Neon sign contractor and Burning Man co-founder John Law was contracted by building owner John Protopappas in 1996/97 to restore the neon on the clocks and Tribune letters. Law moved into the building in 1996 and restored and maintained the neon signage from 1996 through 2025. As of 2025, Law continued to maintain a tiny office on the 22nd floor of the tower.

Machinist Kevin Binkert and C-10 electrical contractor Deb Lee were contracted by Law in 1997 to restore the clock motors in conjunction with the neon restoration.

In early 2006, Protopappas sold the tower to Edward B. Kislinger for approximately $15 million.

The clock faces were restored and repainted in the late fall of 2006. On December 22 of that year the faces and the famous TRIBUNE lettering were relit.

The Tribune moved permanently out of the tower in 2007 to a building on Oakport Street, near the Oakland International Airport. The facade that overhangs the tower's main entrance still bears the newspaper's iconic logo. Other past tenants include CallSocket, a now-defunct call center business, and a project owned by the San Francisco Regional Center.

The building was purchased for $8 million by Tom Henderson, SFRC's CEO and an Oakland native, in December 2011 and seized by an Alameda County Superior Court judge in April 2016 along with several other company assets.

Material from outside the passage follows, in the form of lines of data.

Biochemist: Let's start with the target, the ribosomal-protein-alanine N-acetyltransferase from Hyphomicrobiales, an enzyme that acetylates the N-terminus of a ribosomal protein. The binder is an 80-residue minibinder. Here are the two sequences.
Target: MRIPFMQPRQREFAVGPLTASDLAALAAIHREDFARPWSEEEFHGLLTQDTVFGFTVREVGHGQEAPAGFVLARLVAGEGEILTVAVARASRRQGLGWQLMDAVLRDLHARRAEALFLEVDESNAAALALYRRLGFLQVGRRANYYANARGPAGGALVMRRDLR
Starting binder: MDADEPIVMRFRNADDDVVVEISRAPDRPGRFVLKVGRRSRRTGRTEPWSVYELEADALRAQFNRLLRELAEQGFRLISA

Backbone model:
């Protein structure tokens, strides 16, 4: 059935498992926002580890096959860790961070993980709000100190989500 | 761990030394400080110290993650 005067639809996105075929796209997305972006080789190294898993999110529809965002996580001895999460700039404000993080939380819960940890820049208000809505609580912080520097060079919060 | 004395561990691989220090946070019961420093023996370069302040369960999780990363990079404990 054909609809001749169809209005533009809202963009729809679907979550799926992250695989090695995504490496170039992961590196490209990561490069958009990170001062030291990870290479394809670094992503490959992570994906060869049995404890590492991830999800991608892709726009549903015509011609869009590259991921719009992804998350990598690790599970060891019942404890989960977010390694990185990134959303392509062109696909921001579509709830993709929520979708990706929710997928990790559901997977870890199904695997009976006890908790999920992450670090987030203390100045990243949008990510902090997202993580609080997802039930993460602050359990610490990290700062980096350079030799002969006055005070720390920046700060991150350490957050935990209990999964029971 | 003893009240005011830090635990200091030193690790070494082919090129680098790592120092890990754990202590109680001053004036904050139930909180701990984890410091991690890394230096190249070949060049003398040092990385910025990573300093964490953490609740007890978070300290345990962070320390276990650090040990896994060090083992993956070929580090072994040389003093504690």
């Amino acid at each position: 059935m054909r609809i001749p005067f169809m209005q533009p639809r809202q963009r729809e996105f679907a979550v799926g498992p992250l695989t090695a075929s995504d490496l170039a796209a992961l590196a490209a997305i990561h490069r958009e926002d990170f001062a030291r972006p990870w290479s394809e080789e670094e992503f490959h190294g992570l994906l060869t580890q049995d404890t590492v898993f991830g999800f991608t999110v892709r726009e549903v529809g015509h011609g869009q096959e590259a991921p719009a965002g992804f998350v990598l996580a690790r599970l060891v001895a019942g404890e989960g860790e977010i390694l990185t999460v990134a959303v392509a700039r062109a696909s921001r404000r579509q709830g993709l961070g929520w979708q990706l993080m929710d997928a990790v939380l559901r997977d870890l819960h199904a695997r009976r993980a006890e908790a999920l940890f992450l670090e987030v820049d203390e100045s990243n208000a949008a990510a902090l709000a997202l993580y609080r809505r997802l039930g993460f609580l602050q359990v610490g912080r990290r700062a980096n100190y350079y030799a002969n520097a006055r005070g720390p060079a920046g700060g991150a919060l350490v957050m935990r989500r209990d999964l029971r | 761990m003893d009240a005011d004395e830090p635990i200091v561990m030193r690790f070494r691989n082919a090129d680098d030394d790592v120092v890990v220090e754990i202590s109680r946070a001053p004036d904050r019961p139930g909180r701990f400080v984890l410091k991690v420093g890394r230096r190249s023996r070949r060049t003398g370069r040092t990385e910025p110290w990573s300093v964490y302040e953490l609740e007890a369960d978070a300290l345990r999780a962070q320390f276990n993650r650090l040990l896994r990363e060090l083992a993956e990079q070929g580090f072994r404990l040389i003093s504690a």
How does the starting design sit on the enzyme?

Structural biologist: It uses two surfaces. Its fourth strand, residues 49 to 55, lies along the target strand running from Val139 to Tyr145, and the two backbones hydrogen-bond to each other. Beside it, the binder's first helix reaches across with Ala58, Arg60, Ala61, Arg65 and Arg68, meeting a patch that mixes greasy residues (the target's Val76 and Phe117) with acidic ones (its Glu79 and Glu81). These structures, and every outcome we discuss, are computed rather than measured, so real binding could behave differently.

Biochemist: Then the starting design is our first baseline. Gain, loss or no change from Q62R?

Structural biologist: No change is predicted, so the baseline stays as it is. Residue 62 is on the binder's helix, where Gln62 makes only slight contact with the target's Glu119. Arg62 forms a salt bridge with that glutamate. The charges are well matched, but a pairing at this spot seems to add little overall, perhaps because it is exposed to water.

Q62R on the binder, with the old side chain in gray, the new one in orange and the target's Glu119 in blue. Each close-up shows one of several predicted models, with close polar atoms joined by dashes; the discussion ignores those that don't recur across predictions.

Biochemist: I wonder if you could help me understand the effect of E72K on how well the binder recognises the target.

In 2017 Tom Henderson was sued by the US Government (SEC) and accused of running a fraudulent scheme with Chinese investors' money. CallSocket occupied about 37,000 square feet on multiple floors of the 83,000-square-foot landmark at 13th and Franklin streets.

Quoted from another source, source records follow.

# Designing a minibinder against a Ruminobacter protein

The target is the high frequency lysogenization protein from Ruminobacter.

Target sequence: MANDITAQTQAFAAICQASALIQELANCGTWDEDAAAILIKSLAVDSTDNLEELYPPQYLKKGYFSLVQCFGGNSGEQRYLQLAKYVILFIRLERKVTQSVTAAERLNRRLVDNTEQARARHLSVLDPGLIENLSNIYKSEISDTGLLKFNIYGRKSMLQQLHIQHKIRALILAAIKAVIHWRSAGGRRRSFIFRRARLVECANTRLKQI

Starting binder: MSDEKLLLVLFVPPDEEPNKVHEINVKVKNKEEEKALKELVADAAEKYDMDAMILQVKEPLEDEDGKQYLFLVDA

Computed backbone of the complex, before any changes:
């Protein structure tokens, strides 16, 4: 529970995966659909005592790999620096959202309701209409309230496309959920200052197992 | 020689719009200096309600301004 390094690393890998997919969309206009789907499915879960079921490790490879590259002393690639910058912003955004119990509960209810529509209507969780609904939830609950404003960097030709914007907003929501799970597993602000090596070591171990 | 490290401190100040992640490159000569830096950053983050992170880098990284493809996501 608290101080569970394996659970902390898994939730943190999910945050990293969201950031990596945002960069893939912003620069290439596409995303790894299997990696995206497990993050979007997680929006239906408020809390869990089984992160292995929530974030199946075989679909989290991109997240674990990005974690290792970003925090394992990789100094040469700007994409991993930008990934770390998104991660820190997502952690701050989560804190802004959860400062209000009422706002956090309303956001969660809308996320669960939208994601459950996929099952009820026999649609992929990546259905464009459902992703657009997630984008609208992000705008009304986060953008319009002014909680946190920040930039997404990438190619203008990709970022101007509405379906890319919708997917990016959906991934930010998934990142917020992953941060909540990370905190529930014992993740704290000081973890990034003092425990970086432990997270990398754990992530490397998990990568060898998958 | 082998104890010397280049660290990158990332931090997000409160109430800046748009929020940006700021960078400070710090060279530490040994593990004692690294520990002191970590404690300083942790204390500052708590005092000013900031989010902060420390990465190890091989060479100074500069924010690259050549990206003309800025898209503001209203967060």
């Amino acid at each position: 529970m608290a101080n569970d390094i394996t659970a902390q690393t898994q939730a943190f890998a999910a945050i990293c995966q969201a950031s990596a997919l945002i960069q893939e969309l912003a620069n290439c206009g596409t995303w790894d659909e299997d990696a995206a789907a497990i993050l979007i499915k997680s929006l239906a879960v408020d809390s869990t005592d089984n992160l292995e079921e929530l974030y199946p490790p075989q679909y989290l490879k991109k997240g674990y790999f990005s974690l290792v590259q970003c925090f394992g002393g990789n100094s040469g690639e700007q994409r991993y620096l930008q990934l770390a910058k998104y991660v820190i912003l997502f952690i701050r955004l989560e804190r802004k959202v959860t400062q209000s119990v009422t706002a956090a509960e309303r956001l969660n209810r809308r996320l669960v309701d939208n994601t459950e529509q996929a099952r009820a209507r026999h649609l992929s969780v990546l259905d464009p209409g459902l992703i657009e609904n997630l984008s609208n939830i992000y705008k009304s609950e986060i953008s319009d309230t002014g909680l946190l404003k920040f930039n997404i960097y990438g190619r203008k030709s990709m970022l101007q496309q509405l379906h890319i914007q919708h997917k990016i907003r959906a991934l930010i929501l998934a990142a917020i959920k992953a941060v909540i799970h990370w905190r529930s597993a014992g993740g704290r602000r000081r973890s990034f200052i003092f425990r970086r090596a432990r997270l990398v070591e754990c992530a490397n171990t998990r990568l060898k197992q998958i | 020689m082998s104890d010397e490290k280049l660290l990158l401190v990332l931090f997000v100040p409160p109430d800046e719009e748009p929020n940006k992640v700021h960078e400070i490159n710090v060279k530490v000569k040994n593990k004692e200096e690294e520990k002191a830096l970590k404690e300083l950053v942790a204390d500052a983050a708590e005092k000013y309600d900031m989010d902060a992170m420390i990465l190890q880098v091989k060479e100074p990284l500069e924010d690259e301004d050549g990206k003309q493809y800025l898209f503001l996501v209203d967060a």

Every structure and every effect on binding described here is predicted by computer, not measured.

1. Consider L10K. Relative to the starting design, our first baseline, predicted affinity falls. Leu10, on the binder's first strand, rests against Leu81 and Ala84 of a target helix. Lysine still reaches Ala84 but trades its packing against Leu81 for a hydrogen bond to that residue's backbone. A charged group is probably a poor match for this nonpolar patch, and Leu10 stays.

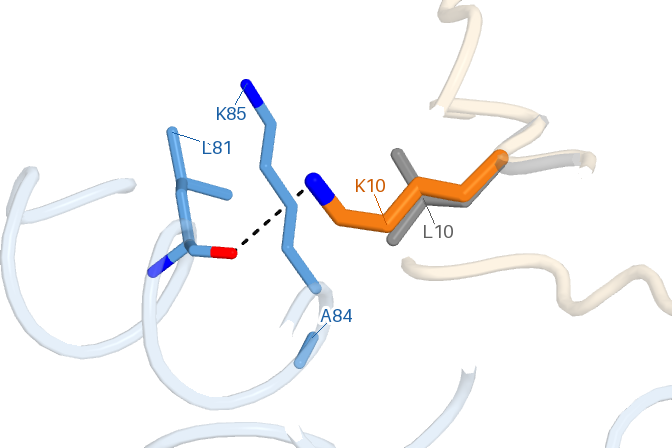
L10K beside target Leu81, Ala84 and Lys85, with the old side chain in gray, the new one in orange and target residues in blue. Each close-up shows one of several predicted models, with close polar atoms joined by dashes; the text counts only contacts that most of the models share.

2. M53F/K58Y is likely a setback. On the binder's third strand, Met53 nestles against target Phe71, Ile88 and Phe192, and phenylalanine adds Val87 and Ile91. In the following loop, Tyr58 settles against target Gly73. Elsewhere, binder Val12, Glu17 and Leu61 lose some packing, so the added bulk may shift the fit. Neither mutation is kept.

Harvest Properties, Inc., a full-service commercial real estate investment firm headquartered in Oakland, purchased the building out of receivership for approximately $20 million. Harvest began major renovations to the building in 2017.

Harvest sold the property to Highbridge Equity Partners, an Oakland-based real estate investment company, for $48 million in 2019. Although Highbridge appeared confident about its purchase in 2019, the Covid-19 pandemic proved challenging for the company's ownership of the tower. In 2020, many tenants were forced to shutter their doors and paid what they could for rent — often, around 65% of their normal amount.

In 2023, Highbridge fell more than 30 days delinquent on a $99 million loan it used to buy the tower and other properties, although their lender, Rialto Capital Management Fund, granted a forbearance, meaning it did not enforce payments at the time. Highbridge founder Douglas Abrams told media shortly after that his company was not in default on the loan and was no longer considered delinquent.

Under Highbridge, as of 2024, the tower was home to several branding agencies, therapists, personal injury lawyers and freelancers using coworking spaces, although roughly half the tower remained unfilled.

As of 2026, the building houses office space provided by International Workplace Group's Space brand on the upper levels and Modern Coffee cafe on the ground level.